* _WHAT IS NEEDED_: Write out exactly the lines below starting at the one containing "The starting binder, a" and ending at the one containing "R99Y laid onto". Omit every picture.

* _SUPPLIED INFORMATION_:

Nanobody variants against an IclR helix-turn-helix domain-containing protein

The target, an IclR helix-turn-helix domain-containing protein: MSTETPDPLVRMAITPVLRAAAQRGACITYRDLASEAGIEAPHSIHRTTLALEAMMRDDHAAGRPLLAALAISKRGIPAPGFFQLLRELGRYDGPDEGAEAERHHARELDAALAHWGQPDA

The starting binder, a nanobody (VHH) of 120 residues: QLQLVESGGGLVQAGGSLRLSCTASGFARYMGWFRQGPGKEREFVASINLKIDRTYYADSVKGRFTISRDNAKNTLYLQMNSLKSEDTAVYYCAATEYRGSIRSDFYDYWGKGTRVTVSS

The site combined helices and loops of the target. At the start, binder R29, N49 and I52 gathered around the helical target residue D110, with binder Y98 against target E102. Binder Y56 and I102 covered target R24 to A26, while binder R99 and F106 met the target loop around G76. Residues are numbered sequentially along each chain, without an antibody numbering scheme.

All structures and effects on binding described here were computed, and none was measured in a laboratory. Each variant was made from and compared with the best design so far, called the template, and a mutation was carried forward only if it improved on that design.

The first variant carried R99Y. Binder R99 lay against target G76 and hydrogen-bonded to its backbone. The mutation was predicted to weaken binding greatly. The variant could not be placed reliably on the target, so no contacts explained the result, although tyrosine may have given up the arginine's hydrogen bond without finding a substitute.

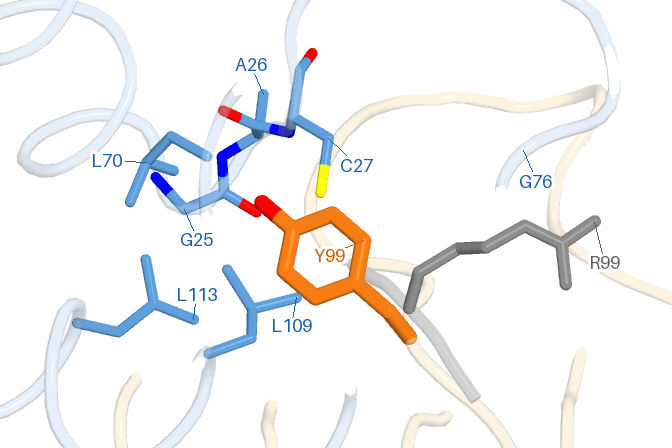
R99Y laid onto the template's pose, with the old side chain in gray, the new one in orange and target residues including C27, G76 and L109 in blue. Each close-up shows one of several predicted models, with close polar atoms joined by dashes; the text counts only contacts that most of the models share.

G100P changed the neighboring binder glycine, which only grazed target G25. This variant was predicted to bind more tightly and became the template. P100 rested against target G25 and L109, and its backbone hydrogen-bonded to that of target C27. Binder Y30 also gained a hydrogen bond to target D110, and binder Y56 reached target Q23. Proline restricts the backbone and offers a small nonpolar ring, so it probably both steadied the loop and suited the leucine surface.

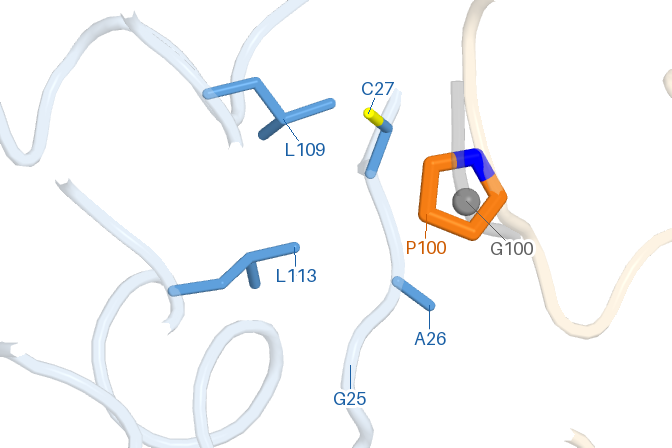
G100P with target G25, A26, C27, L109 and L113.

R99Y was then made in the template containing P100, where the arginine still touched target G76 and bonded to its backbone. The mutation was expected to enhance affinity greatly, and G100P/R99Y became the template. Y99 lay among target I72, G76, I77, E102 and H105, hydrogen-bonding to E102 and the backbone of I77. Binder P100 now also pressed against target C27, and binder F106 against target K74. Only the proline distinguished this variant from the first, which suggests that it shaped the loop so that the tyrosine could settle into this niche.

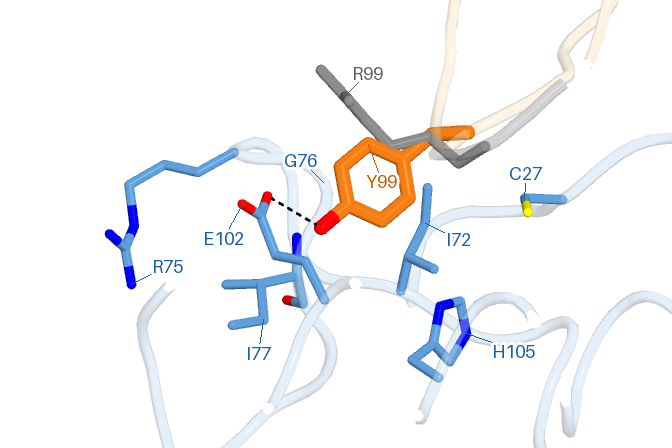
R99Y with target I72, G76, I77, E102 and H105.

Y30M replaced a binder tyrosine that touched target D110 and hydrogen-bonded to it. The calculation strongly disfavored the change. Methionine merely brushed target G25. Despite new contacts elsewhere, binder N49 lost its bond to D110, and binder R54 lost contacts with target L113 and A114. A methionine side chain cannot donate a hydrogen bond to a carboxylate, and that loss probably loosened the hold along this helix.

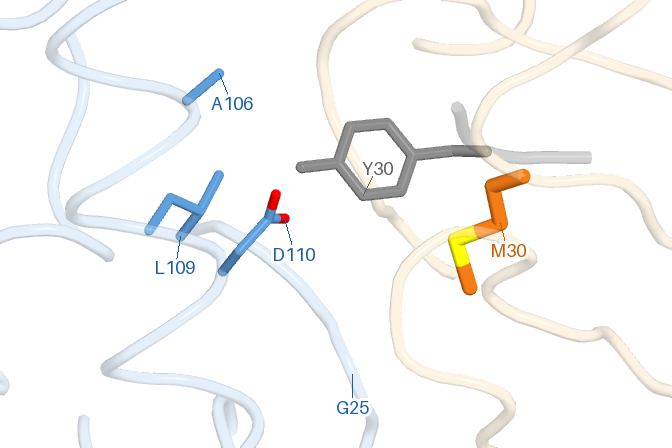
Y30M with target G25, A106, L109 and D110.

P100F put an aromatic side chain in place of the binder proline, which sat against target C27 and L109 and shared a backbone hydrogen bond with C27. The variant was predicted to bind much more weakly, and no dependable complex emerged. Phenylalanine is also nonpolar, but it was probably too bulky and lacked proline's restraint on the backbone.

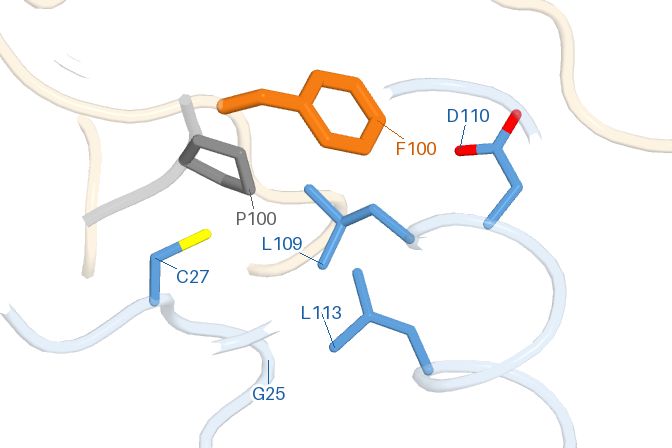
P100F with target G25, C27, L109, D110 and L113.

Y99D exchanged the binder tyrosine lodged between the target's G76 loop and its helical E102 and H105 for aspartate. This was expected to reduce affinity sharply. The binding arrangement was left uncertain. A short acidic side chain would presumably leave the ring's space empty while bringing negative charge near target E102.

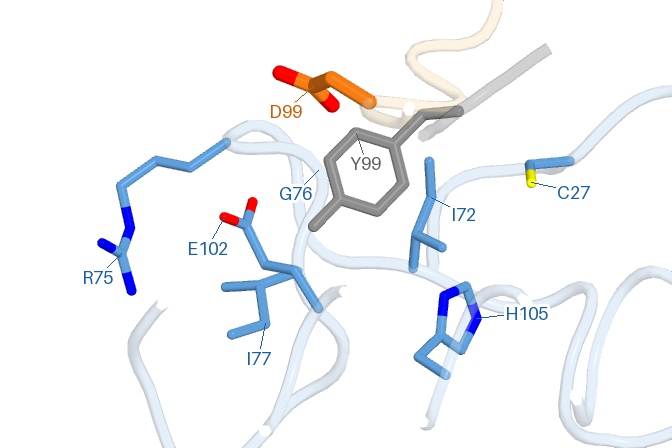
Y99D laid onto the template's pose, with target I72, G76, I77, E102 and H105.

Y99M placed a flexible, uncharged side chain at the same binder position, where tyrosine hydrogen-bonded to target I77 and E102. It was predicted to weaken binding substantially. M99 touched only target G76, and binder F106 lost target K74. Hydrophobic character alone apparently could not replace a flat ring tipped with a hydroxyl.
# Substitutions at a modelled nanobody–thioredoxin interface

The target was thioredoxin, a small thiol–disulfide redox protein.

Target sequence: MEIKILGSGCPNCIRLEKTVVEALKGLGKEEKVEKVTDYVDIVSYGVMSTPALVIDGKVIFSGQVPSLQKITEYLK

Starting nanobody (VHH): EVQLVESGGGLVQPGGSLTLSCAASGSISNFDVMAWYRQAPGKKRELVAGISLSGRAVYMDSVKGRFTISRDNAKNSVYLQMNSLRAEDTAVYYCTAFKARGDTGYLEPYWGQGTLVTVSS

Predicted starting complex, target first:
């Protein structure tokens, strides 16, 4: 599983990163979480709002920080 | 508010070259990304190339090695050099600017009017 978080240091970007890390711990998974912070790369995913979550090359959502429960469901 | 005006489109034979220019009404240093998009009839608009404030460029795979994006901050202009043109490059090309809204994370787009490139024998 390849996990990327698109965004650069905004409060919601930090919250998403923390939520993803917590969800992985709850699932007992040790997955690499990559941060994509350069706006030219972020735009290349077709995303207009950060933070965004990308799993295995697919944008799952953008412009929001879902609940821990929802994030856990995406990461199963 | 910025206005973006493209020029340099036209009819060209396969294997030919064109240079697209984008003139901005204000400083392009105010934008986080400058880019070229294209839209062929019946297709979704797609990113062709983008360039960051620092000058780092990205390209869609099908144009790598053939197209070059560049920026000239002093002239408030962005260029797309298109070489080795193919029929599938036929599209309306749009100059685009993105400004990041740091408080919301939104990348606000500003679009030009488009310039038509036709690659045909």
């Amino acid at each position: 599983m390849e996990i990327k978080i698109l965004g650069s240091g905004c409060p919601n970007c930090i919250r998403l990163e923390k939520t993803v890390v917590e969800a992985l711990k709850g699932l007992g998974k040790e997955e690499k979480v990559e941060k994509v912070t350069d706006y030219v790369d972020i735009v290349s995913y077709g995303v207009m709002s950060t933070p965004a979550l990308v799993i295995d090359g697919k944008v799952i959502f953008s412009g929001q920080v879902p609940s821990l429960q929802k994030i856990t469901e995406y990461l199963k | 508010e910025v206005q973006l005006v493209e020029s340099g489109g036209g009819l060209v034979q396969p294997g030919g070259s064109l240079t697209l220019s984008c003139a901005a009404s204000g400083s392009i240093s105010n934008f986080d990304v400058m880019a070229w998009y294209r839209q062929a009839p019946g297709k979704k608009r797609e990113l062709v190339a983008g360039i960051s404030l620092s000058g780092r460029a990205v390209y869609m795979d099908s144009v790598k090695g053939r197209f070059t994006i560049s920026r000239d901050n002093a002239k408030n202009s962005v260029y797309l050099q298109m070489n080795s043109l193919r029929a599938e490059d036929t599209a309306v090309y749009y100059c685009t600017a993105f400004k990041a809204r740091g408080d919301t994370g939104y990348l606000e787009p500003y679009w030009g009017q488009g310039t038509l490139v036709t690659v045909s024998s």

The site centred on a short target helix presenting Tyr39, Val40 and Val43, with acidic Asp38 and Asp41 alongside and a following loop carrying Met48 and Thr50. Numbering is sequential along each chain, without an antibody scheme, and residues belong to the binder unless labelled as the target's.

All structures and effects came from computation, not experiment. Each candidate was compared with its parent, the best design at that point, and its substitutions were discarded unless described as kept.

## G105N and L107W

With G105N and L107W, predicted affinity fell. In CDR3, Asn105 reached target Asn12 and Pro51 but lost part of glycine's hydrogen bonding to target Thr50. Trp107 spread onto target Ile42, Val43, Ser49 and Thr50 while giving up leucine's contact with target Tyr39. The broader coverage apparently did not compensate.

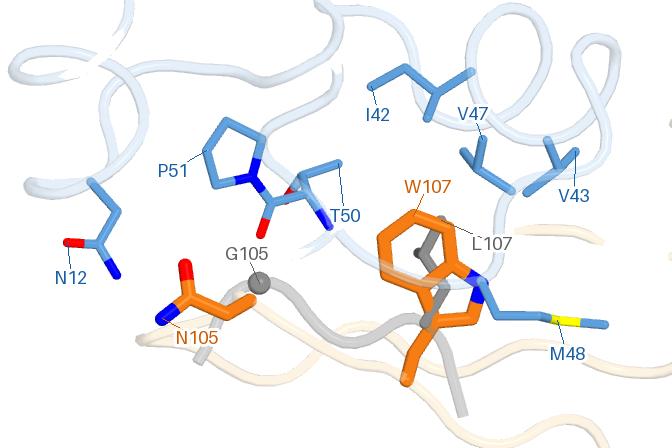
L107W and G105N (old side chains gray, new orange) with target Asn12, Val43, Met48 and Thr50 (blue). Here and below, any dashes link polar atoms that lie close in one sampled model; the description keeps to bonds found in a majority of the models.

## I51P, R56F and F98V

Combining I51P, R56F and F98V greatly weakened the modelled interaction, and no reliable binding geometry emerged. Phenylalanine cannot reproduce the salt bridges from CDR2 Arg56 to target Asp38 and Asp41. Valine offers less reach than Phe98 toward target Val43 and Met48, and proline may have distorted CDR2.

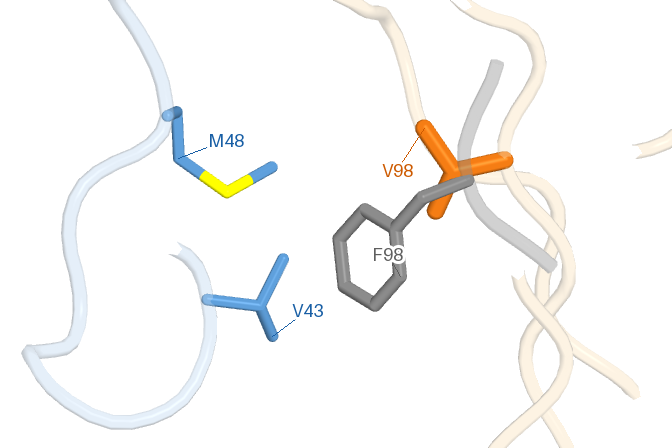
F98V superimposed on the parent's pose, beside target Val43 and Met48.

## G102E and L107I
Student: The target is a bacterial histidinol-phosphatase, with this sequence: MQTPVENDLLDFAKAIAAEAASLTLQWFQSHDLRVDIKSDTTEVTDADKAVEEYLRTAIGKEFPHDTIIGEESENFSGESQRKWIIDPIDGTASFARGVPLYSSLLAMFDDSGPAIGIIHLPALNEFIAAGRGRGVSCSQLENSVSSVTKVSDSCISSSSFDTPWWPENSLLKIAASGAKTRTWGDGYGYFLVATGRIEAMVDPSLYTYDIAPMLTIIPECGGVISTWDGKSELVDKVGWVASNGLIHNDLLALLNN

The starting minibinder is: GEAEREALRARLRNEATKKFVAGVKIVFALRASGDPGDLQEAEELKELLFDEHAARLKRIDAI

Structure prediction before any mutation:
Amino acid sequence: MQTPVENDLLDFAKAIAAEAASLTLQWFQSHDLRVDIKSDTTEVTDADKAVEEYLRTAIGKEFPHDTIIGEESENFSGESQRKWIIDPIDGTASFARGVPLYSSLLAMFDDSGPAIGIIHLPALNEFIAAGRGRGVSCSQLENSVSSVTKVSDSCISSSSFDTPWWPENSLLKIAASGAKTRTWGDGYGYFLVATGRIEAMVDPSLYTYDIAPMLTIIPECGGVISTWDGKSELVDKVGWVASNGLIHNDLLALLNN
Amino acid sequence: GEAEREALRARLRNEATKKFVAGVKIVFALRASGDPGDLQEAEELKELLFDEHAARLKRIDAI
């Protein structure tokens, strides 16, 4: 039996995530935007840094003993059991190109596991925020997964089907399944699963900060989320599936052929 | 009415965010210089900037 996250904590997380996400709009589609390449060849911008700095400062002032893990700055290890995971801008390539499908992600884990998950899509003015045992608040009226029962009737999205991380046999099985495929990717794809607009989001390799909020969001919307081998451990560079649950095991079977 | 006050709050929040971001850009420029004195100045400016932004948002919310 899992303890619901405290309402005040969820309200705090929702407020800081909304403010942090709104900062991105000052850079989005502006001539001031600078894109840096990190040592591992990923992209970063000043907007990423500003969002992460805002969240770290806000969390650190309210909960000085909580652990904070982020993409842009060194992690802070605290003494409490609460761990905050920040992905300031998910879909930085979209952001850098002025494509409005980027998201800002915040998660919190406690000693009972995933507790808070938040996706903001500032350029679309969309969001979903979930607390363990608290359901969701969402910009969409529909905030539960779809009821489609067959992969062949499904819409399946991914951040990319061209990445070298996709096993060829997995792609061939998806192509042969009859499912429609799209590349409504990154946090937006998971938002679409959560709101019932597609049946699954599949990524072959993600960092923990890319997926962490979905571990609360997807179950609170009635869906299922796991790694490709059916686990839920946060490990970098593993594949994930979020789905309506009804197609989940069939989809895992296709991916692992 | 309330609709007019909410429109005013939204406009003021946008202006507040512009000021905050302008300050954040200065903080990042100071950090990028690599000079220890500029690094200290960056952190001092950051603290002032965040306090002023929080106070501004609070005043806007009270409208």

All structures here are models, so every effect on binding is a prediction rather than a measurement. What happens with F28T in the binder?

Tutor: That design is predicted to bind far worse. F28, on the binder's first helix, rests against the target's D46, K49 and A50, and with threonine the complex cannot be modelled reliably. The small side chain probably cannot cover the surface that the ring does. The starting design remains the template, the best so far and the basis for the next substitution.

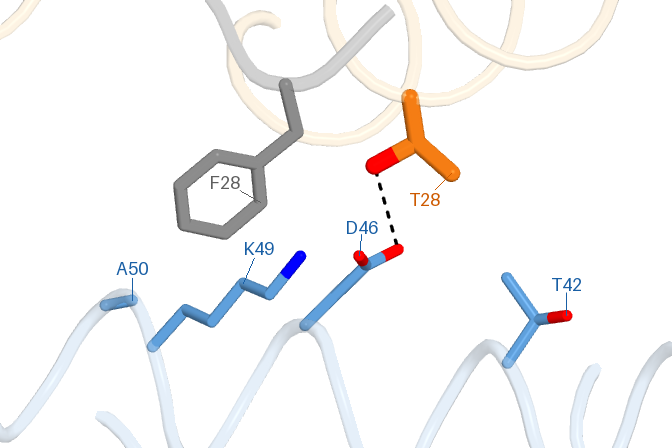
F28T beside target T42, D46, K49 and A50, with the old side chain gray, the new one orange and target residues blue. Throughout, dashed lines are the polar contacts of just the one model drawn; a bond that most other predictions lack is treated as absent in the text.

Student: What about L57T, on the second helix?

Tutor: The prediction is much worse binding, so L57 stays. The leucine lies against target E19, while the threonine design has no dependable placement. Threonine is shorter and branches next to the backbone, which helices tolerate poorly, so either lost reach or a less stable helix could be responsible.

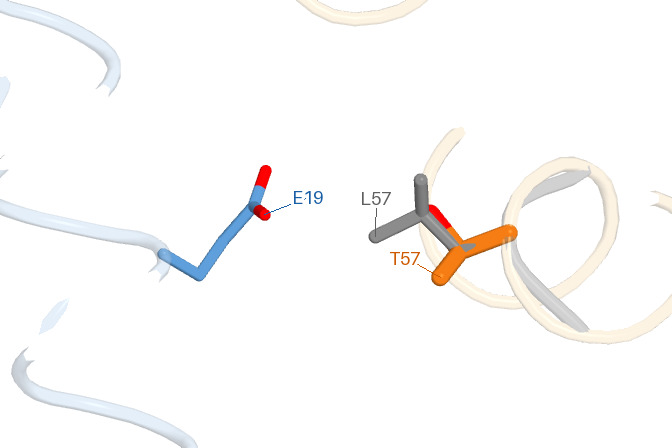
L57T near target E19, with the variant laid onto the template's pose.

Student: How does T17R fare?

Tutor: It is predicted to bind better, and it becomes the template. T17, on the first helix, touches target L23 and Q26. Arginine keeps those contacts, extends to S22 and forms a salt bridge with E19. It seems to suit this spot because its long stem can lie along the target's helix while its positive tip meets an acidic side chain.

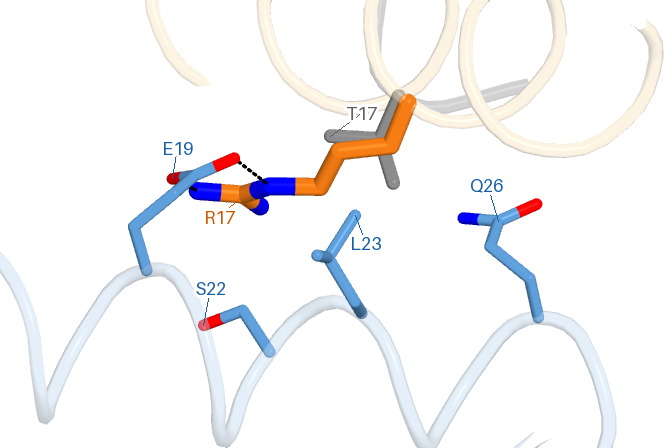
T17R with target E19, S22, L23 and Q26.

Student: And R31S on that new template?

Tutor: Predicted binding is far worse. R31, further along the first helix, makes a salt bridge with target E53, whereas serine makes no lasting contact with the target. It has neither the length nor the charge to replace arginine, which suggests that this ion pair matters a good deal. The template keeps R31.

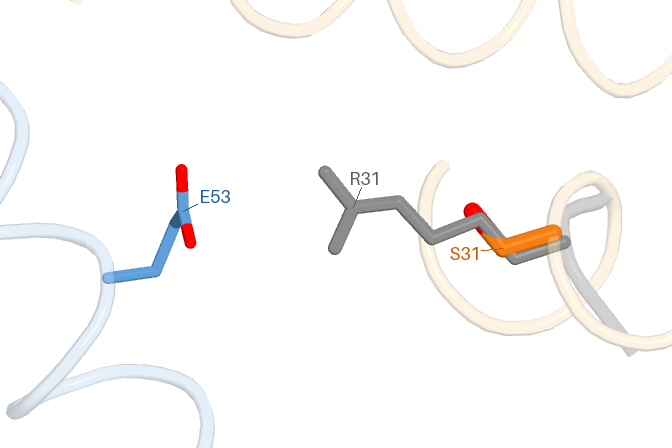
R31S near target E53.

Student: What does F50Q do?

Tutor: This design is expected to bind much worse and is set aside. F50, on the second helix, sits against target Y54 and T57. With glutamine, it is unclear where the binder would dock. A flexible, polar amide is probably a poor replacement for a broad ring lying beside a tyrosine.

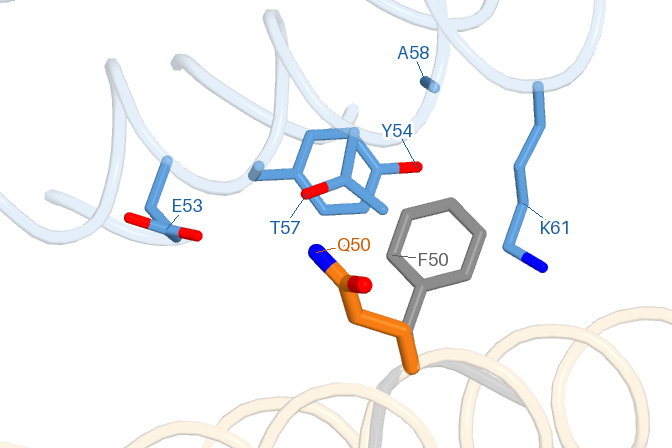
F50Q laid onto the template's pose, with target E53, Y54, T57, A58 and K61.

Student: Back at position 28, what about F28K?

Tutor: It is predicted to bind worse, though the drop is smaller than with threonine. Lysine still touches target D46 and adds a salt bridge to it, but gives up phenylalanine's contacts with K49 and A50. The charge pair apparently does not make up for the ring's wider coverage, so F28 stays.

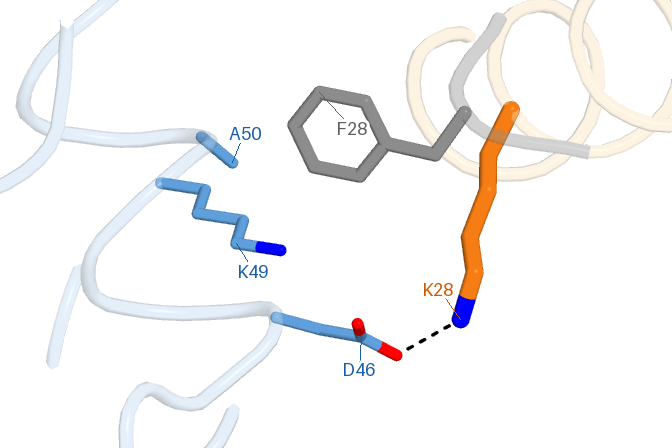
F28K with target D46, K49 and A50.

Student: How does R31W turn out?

* _SOLUTION TO THIS PROBLEM_:
The starting binder, a nanobody (VHH) of 120 residues: QLQLVESGGGLVQAGGSLRLSCTASGFARYMGWFRQGPGKEREFVASINLKIDRTYYADSVKGRFTISRDNAKNTLYLQMNSLKSEDTAVYYCAATEYRGSIRSDFYDYWGKGTRVTVSS

The site combined helices and loops of the target. At the start, binder R29, N49 and I52 gathered around the helical target residue D110, with binder Y98 against target E102. Binder Y56 and I102 covered target R24 to A26, while binder R99 and F106 met the target loop around G76. Residues are numbered sequentially along each chain, without an antibody numbering scheme.

All structures and effects on binding described here were computed, and none was measured in a laboratory. Each variant was made from and compared with the best design so far, called the template, and a mutation was carried forward only if it improved on that design.

The first variant carried R99Y. Binder R99 lay against target G76 and hydrogen-bonded to its backbone. The mutation was predicted to weaken binding greatly. The variant could not be placed reliably on the target, so no contacts explained the result, although tyrosine may have given up the arginine's hydrogen bond without finding a substitute.

R99Y laid onto the template's pose, with the old side chain in gray, the new one in orange and target residues including C27, G76 and L109 in blue. Each close-up shows one of several predicted models, with close polar atoms joined by dashes; the text counts only contacts that most of the models share.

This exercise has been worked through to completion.